Please find the lines in the following records that hold "could", and copy them.

(Saved data entries)
= = = = =

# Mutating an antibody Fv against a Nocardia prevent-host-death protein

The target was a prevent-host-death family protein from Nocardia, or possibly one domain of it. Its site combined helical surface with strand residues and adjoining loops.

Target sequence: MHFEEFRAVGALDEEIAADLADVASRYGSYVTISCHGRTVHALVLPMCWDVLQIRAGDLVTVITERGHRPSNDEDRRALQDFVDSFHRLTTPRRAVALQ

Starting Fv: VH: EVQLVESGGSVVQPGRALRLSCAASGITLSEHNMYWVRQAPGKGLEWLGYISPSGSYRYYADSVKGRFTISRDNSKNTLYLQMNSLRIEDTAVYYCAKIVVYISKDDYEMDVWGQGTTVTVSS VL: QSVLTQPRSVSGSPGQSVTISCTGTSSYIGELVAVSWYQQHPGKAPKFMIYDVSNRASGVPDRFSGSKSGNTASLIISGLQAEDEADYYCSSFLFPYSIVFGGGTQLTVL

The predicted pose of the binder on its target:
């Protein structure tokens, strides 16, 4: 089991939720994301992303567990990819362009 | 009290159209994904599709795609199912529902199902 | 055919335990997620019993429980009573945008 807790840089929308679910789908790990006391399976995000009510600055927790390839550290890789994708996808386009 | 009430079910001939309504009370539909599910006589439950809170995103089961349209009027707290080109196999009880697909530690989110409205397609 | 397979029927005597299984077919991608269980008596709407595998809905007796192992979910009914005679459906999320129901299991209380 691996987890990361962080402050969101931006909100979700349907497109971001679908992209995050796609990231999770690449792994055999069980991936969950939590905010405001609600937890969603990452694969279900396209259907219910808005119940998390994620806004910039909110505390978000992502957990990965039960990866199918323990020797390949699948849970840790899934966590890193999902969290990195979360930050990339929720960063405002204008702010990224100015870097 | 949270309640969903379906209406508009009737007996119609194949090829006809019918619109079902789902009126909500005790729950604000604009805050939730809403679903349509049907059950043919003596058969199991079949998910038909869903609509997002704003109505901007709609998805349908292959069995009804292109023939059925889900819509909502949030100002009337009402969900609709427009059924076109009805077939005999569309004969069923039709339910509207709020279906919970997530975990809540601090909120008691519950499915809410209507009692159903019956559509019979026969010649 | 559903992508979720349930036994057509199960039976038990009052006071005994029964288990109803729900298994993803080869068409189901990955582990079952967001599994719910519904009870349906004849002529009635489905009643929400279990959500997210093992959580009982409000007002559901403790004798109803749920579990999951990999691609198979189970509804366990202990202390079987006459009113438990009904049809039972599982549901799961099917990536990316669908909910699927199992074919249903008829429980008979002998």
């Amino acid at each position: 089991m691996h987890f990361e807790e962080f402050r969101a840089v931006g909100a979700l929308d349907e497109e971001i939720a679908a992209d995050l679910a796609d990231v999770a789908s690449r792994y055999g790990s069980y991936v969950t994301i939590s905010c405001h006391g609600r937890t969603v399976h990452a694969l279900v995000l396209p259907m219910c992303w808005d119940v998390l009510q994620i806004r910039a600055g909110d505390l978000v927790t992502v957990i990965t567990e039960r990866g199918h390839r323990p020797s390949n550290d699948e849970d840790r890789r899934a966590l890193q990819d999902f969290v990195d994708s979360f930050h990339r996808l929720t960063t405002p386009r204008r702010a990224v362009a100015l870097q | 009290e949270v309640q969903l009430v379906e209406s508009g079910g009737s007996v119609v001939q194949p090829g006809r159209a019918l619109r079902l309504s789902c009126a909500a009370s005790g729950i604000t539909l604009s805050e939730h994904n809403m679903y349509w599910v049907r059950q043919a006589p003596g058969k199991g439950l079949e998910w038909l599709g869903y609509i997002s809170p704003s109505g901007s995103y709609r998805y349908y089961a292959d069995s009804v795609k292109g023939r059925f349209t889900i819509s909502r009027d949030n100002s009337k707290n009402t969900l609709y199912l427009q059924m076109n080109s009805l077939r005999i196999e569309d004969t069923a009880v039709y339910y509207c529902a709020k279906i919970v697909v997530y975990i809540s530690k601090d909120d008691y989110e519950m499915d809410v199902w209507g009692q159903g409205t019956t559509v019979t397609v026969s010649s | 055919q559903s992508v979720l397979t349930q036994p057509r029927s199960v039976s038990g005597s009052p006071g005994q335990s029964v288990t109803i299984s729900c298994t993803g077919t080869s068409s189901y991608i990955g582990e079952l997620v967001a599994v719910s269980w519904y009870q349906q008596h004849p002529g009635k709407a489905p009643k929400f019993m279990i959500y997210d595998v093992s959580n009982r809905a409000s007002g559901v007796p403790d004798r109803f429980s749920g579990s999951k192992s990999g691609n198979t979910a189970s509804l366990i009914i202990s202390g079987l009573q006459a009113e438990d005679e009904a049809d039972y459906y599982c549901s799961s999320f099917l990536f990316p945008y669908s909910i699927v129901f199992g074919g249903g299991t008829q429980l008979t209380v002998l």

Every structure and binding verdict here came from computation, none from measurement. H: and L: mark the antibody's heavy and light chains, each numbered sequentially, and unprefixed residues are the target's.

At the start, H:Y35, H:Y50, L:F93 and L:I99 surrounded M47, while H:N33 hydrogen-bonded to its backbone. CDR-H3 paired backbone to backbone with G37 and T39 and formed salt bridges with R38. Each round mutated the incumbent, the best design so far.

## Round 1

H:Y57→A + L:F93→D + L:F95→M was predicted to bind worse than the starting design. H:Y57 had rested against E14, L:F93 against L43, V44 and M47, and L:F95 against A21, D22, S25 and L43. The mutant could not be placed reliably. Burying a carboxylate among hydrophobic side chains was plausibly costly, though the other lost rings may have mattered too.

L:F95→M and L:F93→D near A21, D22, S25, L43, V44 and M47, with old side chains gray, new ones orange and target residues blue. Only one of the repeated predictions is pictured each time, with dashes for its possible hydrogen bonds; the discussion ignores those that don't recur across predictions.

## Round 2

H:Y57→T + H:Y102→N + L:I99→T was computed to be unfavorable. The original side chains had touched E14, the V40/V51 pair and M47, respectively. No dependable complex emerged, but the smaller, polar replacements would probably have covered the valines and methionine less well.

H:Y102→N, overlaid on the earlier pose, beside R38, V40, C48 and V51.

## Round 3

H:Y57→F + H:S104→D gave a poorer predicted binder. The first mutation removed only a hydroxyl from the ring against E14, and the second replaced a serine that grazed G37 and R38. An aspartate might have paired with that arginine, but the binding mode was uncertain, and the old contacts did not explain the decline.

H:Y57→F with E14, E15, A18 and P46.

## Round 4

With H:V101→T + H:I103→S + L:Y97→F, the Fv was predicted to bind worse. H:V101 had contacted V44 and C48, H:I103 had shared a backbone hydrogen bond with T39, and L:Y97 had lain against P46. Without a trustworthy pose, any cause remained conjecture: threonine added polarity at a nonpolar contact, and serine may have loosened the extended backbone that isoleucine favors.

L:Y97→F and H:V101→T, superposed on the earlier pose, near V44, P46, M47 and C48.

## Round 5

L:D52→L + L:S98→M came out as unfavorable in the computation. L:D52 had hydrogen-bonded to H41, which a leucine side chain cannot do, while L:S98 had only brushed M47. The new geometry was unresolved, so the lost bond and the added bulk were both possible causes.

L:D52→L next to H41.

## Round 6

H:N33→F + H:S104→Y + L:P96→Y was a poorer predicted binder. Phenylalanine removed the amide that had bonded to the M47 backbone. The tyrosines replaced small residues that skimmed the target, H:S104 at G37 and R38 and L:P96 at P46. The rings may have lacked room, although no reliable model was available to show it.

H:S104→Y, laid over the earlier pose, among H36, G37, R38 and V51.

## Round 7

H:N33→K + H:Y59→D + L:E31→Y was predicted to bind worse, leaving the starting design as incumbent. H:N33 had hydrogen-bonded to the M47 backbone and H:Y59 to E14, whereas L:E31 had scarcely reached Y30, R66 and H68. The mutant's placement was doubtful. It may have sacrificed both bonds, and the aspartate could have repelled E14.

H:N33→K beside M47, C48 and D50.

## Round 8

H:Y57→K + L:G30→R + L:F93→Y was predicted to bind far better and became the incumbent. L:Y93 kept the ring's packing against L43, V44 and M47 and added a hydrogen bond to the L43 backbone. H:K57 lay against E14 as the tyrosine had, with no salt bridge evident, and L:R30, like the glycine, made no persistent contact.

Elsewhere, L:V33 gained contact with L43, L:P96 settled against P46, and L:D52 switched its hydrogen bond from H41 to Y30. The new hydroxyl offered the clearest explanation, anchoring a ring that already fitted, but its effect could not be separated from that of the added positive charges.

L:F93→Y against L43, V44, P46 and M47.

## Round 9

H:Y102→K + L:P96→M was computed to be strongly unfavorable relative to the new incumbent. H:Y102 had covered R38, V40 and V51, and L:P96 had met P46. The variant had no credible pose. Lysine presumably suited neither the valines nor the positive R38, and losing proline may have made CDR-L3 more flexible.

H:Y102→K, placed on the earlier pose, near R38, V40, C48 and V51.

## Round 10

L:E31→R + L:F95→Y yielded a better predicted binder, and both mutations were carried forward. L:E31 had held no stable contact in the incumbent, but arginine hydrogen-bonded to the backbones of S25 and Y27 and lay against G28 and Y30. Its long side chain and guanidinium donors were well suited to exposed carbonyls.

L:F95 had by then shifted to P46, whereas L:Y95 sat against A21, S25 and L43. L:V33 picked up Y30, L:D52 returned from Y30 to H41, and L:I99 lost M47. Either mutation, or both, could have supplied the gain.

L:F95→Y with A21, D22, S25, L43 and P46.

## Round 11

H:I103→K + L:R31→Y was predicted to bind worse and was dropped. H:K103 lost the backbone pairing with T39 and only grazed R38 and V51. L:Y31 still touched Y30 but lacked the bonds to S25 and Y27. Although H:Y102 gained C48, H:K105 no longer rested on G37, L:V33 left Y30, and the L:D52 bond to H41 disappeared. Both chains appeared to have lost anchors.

= = = = =

= Response to the exercise =
H:Y57→A + L:F93→D + L:F95→M was predicted to bind worse than the starting design. H:Y57 had rested against E14, L:F93 against L43, V44 and M47, and L:F95 against A21, D22, S25 and L43. The mutant could not be placed reliably. Burying a carboxylate among hydrophobic side chains was plausibly costly, though the other lost rings may have mattered too.
H:N33→K + H:Y59→D + L:E31→Y was predicted to bind worse, leaving the starting design as incumbent. H:N33 had hydrogen-bonded to the M47 backbone and H:Y59 to E14, whereas L:E31 had scarcely reached Y30, R66 and H68. The mutant's placement was doubtful. It may have sacrificed both bonds, and the aspartate could have repelled E14.
Elsewhere, L:V33 gained contact with L43, L:P96 settled against P46, and L:D52 switched its hydrogen bond from H41 to Y30. The new hydroxyl offered the clearest explanation, anchoring a ring that already fitted, but its effect could not be separated from that of the added positive charges.
L:F95 had by then shifted to P46, whereas L:Y95 sat against A21, S25 and L43. L:V33 picked up Y30, L:D52 returned from Y30 to H41, and L:I99 lost M47. Either mutation, or both, could have supplied the gain.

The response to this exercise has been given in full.